= What this task involves =
Provide the records once more, identical to the original.

= Data for processing =
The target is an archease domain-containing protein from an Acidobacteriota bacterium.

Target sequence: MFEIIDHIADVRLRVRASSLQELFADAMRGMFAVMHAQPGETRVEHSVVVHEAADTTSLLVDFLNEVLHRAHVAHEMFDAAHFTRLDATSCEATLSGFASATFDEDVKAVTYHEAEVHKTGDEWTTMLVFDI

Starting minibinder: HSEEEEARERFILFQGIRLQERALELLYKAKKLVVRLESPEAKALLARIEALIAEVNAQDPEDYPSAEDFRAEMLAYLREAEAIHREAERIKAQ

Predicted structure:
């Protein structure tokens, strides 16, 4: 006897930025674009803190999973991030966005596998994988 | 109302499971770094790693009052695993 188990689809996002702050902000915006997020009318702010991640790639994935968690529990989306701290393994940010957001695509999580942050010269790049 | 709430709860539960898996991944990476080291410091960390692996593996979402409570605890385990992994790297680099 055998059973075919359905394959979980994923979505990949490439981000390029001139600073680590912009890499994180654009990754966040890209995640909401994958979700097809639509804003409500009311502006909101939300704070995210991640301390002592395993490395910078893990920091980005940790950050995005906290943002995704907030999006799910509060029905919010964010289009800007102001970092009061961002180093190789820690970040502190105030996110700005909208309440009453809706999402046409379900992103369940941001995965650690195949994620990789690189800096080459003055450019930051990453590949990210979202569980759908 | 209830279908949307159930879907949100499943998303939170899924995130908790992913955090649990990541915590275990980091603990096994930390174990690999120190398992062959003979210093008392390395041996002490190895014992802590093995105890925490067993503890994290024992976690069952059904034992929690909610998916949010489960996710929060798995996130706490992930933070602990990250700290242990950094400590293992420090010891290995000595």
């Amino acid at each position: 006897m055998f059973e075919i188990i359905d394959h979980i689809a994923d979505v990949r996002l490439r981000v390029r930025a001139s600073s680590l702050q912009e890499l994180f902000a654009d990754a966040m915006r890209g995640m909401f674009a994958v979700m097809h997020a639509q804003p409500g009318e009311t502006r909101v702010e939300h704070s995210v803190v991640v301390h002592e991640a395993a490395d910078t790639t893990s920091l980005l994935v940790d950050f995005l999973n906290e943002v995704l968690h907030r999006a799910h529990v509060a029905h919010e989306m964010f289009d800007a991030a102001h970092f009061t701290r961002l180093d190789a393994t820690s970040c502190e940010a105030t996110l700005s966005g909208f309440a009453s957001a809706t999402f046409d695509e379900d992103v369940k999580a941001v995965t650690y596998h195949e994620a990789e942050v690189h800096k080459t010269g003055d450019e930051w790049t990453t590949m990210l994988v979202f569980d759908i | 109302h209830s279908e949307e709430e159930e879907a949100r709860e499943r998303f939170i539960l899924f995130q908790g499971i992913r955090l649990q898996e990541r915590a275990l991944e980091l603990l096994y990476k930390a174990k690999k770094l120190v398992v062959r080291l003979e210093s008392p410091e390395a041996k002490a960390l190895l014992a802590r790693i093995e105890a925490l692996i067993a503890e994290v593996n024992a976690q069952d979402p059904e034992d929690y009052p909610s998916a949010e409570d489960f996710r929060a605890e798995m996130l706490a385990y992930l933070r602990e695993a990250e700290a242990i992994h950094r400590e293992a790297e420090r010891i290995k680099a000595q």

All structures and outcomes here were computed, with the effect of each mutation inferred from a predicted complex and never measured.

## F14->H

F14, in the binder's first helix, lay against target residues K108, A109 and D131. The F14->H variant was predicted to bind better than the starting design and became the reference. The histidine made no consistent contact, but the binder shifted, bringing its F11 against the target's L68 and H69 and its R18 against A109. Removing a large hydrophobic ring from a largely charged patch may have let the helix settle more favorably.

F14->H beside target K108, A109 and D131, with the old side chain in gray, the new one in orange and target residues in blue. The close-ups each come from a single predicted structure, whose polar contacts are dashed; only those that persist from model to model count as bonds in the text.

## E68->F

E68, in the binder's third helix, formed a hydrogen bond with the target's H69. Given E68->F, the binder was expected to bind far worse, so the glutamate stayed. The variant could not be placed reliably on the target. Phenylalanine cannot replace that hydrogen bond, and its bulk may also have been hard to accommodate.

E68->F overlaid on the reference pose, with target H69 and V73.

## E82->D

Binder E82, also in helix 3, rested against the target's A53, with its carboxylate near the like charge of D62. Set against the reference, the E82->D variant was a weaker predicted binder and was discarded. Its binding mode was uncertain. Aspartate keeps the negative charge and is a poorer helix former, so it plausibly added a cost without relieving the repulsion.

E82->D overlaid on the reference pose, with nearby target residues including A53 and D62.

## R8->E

= Written reply =
The target is an archease domain-containing protein from an Acidobacteriota bacterium.

Target sequence: MFEIIDHIADVRLRVRASSLQELFADAMRGMFAVMHAQPGETRVEHSVVVHEAADTTSLLVDFLNEVLHRAHVAHEMFDAAHFTRLDATSCEATLSGFASATFDEDVKAVTYHEAEVHKTGDEWTTMLVFDI

Starting minibinder: HSEEEEARERFILFQGIRLQERALELLYKAKKLVVRLESPEAKALLARIEALIAEVNAQDPEDYPSAEDFRAEMLAYLREAEAIHREAERIKAQ

Predicted structure:
């Protein structure tokens, strides 16, 4: 006897930025674009803190999973991030966005596998994988 | 109302499971770094790693009052695993 188990689809996002702050902000915006997020009318702010991640790639994935968690529990989306701290393994940010957001695509999580942050010269790049 | 709430709860539960898996991944990476080291410091960390692996593996979402409570605890385990992994790297680099 055998059973075919359905394959979980994923979505990949490439981000390029001139600073680590912009890499994180654009990754966040890209995640909401994958979700097809639509804003409500009311502006909101939300704070995210991640301390002592395993490395910078893990920091980005940790950050995005906290943002995704907030999006799910509060029905919010964010289009800007102001970092009061961002180093190789820690970040502190105030996110700005909208309440009453809706999402046409379900992103369940941001995965650690195949994620990789690189800096080459003055450019930051990453590949990210979202569980759908 | 209830279908949307159930879907949100499943998303939170899924995130908790992913955090649990990541915590275990980091603990096994930390174990690999120190398992062959003979210093008392390395041996002490190895014992802590093995105890925490067993503890994290024992976690069952059904034992929690909610998916949010489960996710929060798995996130706490992930933070602990990250700290242990950094400590293992420090010891290995000595």
């Amino acid at each position: 006897m055998f059973e075919i188990i359905d394959h979980i689809a994923d979505v990949r996002l490439r981000v390029r930025a001139s600073s680590l702050q912009e890499l994180f902000a654009d990754a966040m915006r890209g995640m909401f674009a994958v979700m097809h997020a639509q804003p409500g009318e009311t502006r909101v702010e939300h704070s995210v803190v991640v301390h002592e991640a395993a490395d910078t790639t893990s920091l980005l994935v940790d950050f995005l999973n906290e943002v995704l968690h907030r999006a799910h529990v509060a029905h919010e989306m964010f289009d800007a991030a102001h970092f009061t701290r961002l180093d190789a393994t820690s970040c502190e940010a105030t996110l700005s966005g909208f309440a009453s957001a809706t999402f046409d695509e379900d992103v369940k999580a941001v995965t650690y596998h195949e994620a990789e942050v690189h800096k080459t010269g003055d450019e930051w790049t990453t590949m990210l994988v979202f569980d759908i | 109302h209830s279908e949307e709430e159930e879907a949100r709860e499943r998303f939170i539960l899924f995130q908790g499971i992913r955090l649990q898996e990541r915590a275990l991944e980091l603990l096994y990476k930390a174990k690999k770094l120190v398992v062959r080291l003979e210093s008392p410091e390395a041996k002490a960390l190895l014992a802590r790693i093995e105890a925490l692996i067993a503890e994290v593996n024992a976690q069952d979402p059904e034992d929690y009052p909610s998916a949010e409570d489960f996710r929060a605890e798995m996130l706490a385990y992930l933070r602990e695993a990250e700290a242990i992994h950094r400590e293992a790297e420090r010891i290995k680099a000595q």

All structures and outcomes here were computed, with the effect of each mutation inferred from a predicted complex and never measured.

## F14->H

F14, in the binder's first helix, lay against target residues K108, A109 and D131. The F14->H variant was predicted to bind better than the starting design and became the reference. The histidine made no consistent contact, but the binder shifted, bringing its F11 against the target's L68 and H69 and its R18 against A109. Removing a large hydrophobic ring from a largely charged patch may have let the helix settle more favorably.

F14->H beside target K108, A109 and D131, with the old side chain in gray, the new one in orange and target residues in blue. The close-ups each come from a single predicted structure, whose polar contacts are dashed; only those that persist from model to model count as bonds in the text.

## E68->F

E68, in the binder's third helix, formed a hydrogen bond with the target's H69. Given E68->F, the binder was expected to bind far worse, so the glutamate stayed. The variant could not be placed reliably on the target. Phenylalanine cannot replace that hydrogen bond, and its bulk may also have been hard to accommodate.

E68->F overlaid on the reference pose, with target H69 and V73.

## E82->D

Binder E82, also in helix 3, rested against the target's A53, with its carboxylate near the like charge of D62. Set against the reference, the E82->D variant was a weaker predicted binder and was discarded. Its binding mode was uncertain. Aspartate keeps the negative charge and is a poorer helix former, so it plausibly added a cost without relieving the repulsion.

E82->D overlaid on the reference pose, with nearby target residues including A53 and D62.

## R8->E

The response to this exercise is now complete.